Painting a Knife?

Joined
Oct 30, 2005
Messages
2
I want to put a matte black paint on one of my knife blades but the paint will not stick. Can someone tell me how to get the paint to stick. I think I am not preping it right.
 
Go to www.molyresin.com and check out the product and the prep. instructions. I've refinished a couple AR15s with it and understand Wilson Combat and other OEMs use it. It is good stuff.

I'm not associated with the manufacturer - I've just had good luck with the stuff.
 
I used OD Krylon on a blade with decent results. Maybe sand it with finegrit paper so the paint has something to adhere to.
 
Any paint you put on the blade will wear off, unless you are cutting things much softer than paint!
Bill
 
Check out Kalguard Gunkote, which is used by Chris Reeve among others as a protective blade coating. I have heard from a knifemaker who uses it that prep is fairly critical and that using their K-Phos primer is highly recommended.

http://www.kgcoatings.com/gunkote.html

The general process seems to be: clean thoroughly, prime with K-Phos, paint on the GunKote, bake in oven at the mfr's recommended time/temp. If you want more than one color, repeat the last two step for each color.
 
I like to blue my carbon blades with Birchwood Casey's Gun Blue at Wal-Mart for $3. I'v blued a shotgun with it also, it gives pretty good results.
 
Bill DeShivs said:
Any paint you put on the blade will wear off, unless you are cutting things much softer than paint!
Bill

Very true. Another type of coating would be much better, as already mentioned.

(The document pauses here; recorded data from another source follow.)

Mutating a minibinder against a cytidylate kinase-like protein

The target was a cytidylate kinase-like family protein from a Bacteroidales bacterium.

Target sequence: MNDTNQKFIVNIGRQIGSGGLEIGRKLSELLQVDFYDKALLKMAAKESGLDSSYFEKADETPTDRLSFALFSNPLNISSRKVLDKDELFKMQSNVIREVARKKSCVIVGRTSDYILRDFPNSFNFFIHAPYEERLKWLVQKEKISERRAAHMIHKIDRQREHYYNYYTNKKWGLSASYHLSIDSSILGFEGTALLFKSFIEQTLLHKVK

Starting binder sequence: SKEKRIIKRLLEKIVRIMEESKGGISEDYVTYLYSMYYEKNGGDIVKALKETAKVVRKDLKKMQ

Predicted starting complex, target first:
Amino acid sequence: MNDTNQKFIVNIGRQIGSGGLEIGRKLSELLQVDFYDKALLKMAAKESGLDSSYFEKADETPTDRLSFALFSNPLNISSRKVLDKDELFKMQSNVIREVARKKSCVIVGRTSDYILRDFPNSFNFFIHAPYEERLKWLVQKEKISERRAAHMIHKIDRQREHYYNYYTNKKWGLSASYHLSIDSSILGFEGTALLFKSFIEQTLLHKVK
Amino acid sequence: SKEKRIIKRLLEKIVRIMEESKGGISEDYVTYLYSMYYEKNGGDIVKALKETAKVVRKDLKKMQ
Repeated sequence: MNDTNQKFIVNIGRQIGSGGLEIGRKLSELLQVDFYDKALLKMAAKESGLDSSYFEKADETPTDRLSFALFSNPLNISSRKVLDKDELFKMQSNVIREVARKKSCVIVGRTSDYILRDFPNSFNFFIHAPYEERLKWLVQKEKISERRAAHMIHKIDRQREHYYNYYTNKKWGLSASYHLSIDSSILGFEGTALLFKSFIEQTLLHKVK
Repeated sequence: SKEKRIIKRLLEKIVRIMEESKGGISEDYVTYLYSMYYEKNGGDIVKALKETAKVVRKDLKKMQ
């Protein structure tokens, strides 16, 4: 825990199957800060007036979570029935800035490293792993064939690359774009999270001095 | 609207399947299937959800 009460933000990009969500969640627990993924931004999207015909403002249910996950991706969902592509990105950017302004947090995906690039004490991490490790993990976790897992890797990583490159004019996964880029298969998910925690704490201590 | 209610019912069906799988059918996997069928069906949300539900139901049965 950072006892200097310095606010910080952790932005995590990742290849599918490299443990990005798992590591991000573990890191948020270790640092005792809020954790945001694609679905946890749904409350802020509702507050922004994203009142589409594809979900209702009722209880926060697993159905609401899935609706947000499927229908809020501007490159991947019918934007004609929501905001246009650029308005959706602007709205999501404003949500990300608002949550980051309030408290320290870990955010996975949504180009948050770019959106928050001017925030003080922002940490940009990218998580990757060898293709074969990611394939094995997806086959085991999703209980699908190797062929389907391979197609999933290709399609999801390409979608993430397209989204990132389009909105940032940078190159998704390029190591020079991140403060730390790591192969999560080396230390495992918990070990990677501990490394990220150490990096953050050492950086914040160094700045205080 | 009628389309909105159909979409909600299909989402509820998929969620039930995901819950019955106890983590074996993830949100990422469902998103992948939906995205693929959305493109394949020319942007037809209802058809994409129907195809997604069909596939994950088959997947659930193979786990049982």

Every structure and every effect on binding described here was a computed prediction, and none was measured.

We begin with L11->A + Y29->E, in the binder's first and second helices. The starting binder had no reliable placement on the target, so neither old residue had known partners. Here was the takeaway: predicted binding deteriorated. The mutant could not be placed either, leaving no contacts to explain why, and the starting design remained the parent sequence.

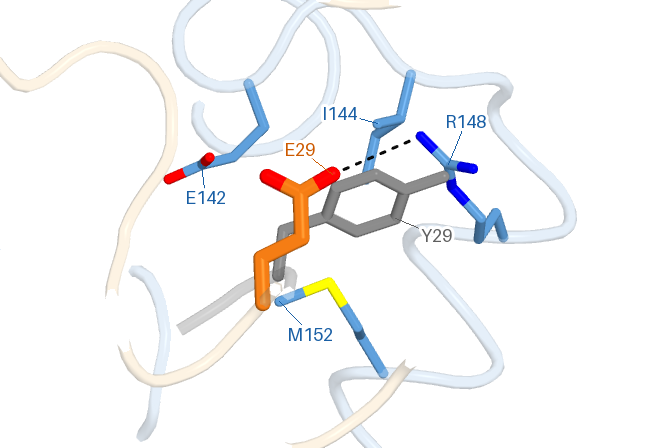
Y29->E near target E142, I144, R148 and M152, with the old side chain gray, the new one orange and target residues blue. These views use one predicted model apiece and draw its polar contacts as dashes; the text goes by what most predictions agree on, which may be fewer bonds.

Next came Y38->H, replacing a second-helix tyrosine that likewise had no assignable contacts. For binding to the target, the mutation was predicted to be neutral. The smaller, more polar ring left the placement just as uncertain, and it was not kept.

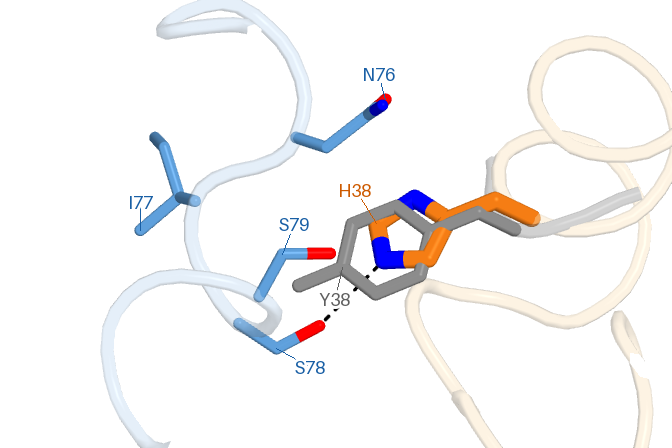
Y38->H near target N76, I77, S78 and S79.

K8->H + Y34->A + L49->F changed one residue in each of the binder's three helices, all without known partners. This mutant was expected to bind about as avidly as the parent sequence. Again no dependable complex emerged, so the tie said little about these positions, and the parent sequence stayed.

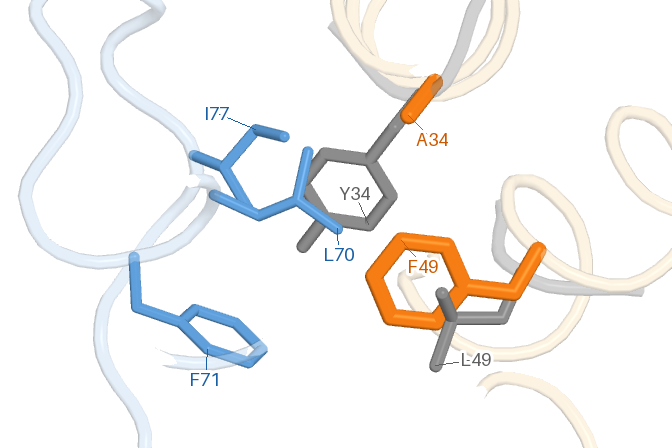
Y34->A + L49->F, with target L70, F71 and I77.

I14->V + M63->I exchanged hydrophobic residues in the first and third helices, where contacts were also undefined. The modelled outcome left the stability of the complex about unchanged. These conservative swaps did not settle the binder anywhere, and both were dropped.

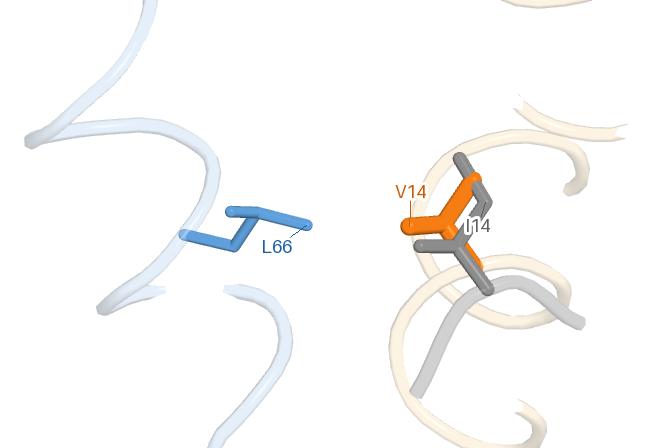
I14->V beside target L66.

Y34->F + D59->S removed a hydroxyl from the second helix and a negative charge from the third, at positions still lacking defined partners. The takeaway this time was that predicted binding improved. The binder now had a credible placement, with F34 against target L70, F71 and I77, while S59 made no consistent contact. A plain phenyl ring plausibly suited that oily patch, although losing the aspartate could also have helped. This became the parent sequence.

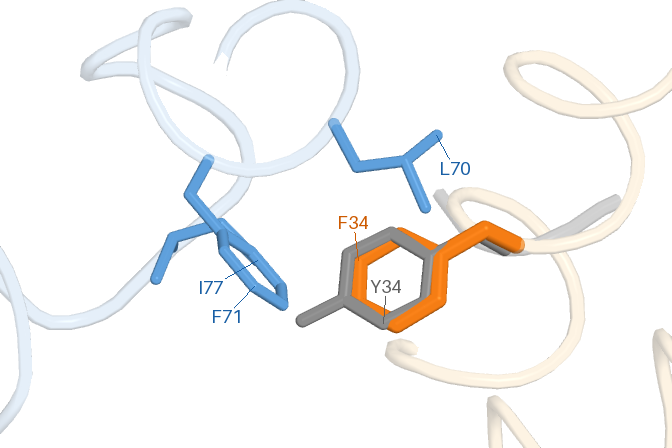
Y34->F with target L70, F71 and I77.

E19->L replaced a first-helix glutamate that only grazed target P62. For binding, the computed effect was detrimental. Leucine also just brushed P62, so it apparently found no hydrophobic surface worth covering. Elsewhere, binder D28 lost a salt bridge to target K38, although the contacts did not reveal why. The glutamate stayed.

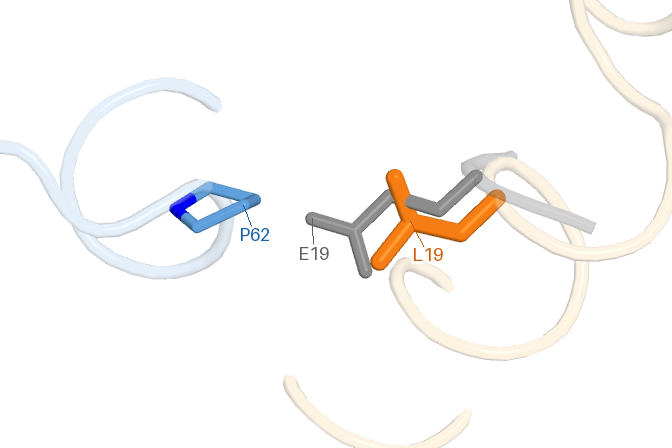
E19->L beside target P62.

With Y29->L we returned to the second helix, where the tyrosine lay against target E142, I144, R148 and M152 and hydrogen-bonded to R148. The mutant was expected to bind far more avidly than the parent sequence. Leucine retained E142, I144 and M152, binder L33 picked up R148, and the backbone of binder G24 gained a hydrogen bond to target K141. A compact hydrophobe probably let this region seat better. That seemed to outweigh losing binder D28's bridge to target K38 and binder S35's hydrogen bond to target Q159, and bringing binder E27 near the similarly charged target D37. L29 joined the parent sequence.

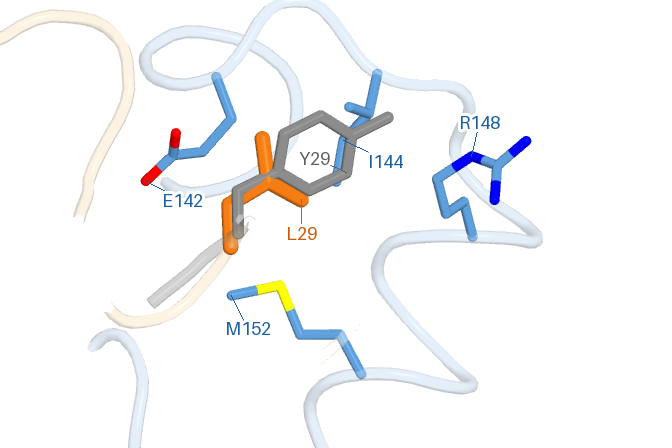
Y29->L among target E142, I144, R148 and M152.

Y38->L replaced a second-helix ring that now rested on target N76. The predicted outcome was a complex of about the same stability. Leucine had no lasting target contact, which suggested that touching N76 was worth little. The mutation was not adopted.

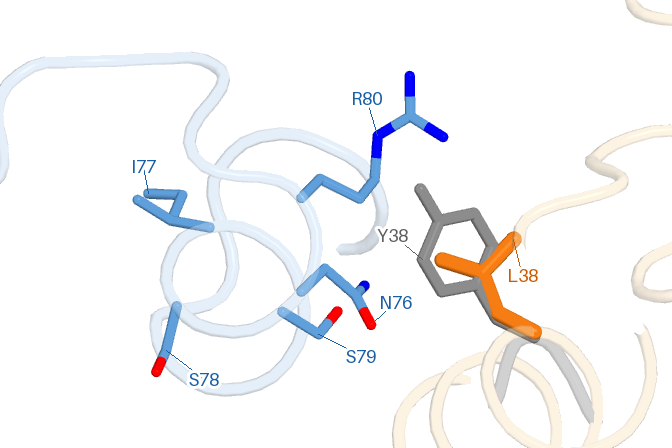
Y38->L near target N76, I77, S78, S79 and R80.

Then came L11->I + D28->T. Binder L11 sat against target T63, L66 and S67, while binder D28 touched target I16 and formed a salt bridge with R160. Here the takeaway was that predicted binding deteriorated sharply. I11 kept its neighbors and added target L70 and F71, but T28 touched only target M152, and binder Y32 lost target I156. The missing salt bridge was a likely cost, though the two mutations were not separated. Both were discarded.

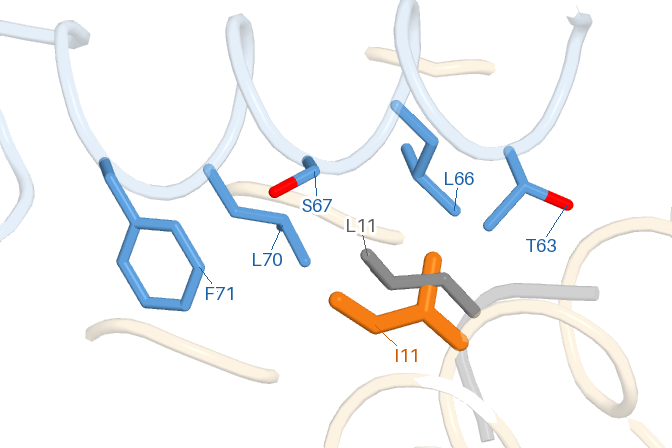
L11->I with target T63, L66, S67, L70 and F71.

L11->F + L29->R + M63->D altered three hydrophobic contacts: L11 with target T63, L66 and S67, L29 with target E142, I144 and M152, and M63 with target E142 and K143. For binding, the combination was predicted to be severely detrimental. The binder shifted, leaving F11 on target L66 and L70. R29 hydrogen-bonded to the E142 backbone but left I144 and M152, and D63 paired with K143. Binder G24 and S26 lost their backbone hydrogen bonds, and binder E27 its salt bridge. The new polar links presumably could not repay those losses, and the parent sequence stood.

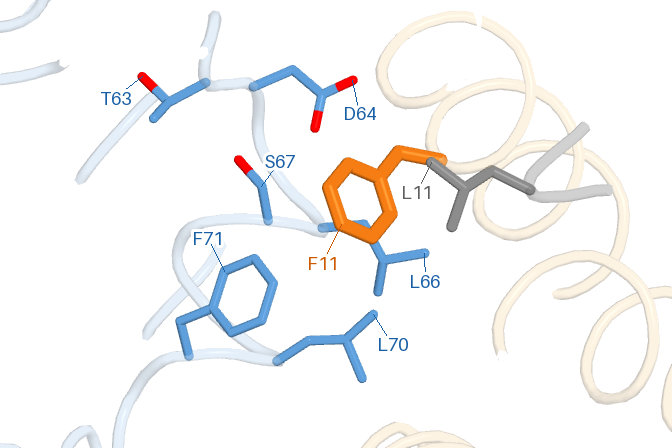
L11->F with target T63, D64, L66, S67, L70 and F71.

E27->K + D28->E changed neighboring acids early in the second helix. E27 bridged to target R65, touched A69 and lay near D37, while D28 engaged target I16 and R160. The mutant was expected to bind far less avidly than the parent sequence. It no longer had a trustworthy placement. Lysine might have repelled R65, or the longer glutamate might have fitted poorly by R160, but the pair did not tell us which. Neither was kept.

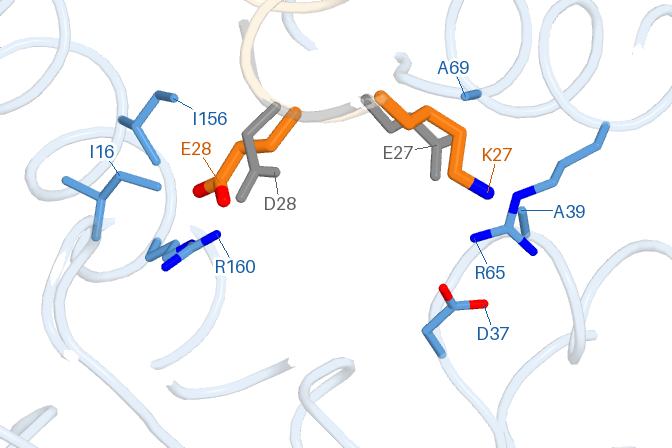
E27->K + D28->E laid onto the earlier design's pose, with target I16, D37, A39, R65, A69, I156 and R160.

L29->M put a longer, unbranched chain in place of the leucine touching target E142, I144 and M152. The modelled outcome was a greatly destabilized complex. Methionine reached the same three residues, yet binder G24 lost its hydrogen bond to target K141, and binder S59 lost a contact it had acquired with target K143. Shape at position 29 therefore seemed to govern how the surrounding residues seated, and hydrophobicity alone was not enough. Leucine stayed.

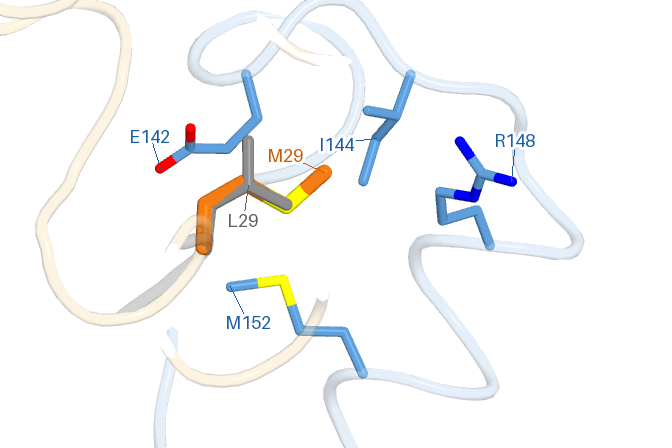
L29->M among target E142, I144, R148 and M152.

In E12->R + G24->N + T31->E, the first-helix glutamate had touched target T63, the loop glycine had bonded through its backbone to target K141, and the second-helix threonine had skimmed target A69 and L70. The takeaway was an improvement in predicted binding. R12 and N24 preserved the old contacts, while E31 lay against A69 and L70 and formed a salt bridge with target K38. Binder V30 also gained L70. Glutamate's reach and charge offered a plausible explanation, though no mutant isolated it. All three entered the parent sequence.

I will add my .02 since I paint cars for a living and had to learn certain stuff in school. If anyone wanted to paint a blade that will never see use, a self etching primer is the best undercoat. It has acids that etch and grab the metal for a good bond. Spray paint is nowhere near as good as todays automotive basecoat/clearcoat as far as durability/scratch resistance goes, but they are much more expensive and need a spray gun to apply.

The main problem with any paint is that there would be an edge to the paint where the edge bevel would be. When paint gets an edge, it will chip.
 
ok.... 20 years exp in painting metals will give you this advice.... either self etching oil based paint or epoxy based.... nothing else will realy work
 
There are few (if any) coatings that will hold up on a blade that will be used.
Some of the titanium nitrides may work. Even hard chrome will scar. Bluing is only as hard as the blade steel, and the OTC "cold blues" will wear quickly. Paints chip and wear. Teflon comes off eventually.
So, why bother? If the knife is for display, just hit it with Krylon-at least you can touch it up easily. I don't like coated blades, why try to make steel look like plastic?